Assessment of Steady-State Metal Cutting Temperature Models Based on Simultaneous Infrared and Thermocouple Data

Several models for metal cutting temperatures which could be applied in simulation programs have been reported in the literature. Since the temperature predicted by the models are difficult to measure, however, there is not sufficient experimental data to determine which available model is most accurate and whether further theoretical refinement is needed. In this paper calculations from four steady-state cutting temperature models are compared with simultaneous infrared and tool-chip thermocouple temperature measurements from end turning tests on 1018 steel, 2024 aluminum, free machining brass, and gray cast iron tubes. Deformation zone temperatures calculated using the models are compared to source temperatures determined from infrared measurements using a new inverse method.
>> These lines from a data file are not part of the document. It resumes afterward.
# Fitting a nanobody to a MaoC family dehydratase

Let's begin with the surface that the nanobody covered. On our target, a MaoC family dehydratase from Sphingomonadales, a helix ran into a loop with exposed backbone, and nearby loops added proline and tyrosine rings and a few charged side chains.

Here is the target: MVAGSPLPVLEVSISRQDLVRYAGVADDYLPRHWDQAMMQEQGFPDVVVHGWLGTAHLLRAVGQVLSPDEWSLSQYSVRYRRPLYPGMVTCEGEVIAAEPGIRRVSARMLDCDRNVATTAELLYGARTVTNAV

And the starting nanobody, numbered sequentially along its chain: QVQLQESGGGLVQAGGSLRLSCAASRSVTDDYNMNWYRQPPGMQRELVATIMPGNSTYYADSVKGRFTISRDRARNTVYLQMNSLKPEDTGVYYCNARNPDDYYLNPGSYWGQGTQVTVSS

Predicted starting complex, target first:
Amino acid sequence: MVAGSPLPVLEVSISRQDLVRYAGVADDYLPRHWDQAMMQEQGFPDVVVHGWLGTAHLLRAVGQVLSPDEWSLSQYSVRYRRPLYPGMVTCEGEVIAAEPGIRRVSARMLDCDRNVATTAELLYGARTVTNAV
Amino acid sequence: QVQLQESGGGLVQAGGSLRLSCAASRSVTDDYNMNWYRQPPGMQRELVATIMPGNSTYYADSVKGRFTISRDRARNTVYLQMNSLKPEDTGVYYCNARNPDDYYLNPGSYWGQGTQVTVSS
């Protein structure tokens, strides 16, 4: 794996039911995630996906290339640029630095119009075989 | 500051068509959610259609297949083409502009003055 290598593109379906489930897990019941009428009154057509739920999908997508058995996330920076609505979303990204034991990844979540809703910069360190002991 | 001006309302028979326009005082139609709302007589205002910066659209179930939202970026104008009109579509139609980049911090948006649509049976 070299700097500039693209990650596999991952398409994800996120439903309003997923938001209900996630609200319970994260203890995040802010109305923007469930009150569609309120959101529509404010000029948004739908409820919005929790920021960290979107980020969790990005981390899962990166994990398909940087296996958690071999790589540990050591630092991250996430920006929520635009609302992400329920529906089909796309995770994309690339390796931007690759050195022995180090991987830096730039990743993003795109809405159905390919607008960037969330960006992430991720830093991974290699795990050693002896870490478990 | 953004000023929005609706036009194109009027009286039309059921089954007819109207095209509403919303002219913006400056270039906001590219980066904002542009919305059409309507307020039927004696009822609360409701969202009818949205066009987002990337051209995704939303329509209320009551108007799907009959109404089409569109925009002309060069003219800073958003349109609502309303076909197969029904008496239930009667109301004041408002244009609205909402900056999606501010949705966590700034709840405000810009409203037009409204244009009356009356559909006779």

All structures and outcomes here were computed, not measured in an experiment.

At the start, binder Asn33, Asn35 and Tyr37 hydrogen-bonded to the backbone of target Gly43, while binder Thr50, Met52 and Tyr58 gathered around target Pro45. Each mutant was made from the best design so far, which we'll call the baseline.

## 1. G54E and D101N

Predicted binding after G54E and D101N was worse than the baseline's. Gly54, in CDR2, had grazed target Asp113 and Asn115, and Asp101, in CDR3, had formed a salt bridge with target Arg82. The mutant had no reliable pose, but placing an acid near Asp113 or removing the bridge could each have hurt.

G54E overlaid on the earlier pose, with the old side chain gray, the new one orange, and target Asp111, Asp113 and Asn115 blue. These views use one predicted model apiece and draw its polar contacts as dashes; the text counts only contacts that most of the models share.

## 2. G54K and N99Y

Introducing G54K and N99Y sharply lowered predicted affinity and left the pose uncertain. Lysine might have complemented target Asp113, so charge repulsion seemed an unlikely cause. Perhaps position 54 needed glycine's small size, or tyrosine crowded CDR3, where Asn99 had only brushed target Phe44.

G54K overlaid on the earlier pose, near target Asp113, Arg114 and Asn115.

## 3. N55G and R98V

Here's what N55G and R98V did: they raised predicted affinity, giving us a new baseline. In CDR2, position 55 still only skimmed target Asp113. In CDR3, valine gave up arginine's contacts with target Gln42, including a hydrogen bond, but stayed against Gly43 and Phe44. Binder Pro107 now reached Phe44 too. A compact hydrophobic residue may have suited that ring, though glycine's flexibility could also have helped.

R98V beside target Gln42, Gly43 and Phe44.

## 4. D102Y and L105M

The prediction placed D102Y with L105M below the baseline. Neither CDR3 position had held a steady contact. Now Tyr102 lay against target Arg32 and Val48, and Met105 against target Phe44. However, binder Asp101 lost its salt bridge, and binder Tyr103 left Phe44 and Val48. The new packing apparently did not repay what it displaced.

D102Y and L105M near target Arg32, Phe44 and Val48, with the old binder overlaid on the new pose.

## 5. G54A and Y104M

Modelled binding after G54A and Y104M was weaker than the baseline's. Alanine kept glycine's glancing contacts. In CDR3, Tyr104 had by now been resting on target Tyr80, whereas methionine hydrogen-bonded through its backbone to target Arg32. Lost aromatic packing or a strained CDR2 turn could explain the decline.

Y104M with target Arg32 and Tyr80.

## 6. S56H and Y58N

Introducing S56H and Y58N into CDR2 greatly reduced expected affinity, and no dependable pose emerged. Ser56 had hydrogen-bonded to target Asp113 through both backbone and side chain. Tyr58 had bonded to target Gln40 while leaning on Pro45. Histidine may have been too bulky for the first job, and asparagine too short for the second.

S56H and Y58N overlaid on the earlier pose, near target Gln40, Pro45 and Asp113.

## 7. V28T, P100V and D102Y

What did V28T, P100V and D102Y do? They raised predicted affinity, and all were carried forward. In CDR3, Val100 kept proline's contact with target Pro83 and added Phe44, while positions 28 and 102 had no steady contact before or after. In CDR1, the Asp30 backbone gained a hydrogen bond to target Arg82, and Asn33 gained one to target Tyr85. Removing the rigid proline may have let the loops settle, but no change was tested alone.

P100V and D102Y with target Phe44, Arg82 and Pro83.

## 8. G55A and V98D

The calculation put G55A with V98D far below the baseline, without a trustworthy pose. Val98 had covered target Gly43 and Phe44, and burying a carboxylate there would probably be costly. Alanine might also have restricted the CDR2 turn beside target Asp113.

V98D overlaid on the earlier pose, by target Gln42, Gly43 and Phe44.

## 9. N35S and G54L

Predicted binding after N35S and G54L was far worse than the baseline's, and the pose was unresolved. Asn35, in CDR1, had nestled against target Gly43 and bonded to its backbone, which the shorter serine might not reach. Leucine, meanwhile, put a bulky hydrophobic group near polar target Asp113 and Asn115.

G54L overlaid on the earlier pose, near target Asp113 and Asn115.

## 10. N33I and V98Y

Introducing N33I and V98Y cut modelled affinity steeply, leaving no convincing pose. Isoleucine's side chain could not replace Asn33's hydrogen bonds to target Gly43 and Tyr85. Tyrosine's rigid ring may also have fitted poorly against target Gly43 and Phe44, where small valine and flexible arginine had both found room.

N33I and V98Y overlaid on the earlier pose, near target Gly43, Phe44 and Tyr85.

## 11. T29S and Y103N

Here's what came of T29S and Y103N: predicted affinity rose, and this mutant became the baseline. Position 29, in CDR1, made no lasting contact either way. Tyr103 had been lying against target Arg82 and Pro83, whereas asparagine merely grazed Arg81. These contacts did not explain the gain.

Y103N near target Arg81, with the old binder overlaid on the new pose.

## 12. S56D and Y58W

Calculated tool-chip contact temperatures are compared to rake face temperatures measured by the widely used tool-work thermocouple method. The data indicates most models, though quantitatively accurate, overestimate cutting temperatures. Models based on Jaeger’s friction slider solution which include workpiece thermal property variations, however, generally give results accurate to within the reliability of experimentai methods for the materials tested. Loewen and Shaw’s model, recently generalized to three-dimensional cutting by Venuvinod and Lau, seems most accurate over a broad range of workpiece and cutting conditions. No model accurately predicts tool-chip temperatures for cast iron or 2024 aluminum, indicating that further theoretical refinement for discontinuous chip formation is needed.